BEGIN EXTRACTED MATERIAL

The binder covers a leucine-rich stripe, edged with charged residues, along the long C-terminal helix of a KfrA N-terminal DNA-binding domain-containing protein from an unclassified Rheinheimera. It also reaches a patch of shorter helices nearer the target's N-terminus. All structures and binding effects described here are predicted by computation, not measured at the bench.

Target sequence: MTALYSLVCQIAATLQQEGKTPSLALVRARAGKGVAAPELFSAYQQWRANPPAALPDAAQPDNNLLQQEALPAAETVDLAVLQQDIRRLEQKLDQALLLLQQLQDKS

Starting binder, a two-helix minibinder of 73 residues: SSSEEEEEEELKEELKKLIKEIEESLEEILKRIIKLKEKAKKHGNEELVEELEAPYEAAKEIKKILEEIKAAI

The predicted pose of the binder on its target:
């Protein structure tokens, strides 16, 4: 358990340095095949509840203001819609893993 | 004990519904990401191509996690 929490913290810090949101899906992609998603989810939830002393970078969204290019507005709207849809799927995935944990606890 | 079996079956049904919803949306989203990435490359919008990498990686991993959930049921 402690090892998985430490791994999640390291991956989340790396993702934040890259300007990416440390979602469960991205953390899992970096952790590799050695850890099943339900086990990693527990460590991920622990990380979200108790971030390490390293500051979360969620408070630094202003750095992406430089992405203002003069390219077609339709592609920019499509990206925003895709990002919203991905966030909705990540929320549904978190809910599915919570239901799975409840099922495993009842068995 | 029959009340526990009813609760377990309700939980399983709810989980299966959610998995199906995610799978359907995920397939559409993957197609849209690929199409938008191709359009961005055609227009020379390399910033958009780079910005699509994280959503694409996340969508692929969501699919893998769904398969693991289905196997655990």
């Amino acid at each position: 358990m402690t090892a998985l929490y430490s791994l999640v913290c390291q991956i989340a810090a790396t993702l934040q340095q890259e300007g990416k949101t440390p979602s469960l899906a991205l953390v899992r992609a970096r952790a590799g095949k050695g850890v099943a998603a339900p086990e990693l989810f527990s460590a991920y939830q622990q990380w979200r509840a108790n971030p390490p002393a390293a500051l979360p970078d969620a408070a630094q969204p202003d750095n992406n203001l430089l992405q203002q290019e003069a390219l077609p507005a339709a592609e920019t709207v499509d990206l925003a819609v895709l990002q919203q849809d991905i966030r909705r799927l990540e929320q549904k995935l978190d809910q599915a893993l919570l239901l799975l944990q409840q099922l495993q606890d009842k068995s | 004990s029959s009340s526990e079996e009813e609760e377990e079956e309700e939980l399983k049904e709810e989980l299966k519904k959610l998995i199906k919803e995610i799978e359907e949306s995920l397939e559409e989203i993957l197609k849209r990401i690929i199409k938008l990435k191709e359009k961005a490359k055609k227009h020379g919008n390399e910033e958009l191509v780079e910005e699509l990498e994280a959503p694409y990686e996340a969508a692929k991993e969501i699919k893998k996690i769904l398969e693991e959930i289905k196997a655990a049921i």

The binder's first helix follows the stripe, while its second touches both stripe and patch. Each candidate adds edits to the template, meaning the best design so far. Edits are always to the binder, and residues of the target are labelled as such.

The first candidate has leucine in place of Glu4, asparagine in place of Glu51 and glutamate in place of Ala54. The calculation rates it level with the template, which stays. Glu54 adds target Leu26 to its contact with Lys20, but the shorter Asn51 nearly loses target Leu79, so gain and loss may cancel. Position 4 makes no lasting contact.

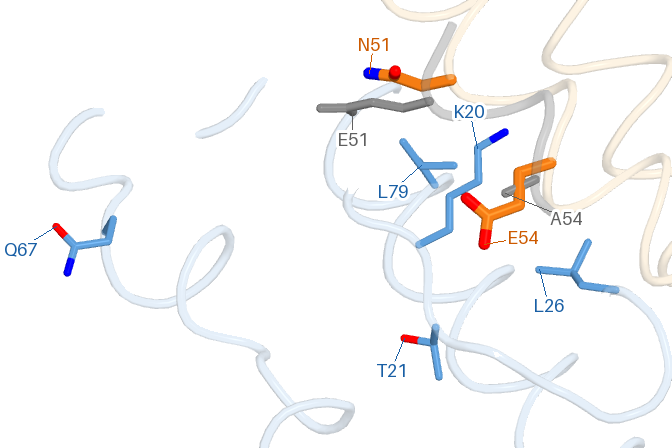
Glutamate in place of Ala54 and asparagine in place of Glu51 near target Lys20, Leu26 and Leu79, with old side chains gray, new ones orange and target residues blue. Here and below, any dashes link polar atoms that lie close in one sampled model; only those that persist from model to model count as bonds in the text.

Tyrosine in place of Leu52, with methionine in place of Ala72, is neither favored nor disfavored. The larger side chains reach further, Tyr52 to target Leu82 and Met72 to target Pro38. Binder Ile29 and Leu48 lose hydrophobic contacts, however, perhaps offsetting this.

END EXTRACTED MATERIAL

* **YOUR OBJECTIVE**:
Of all the lines above, tally those with the word "candidate". Write the total only.

* **TASK RESULT**:
2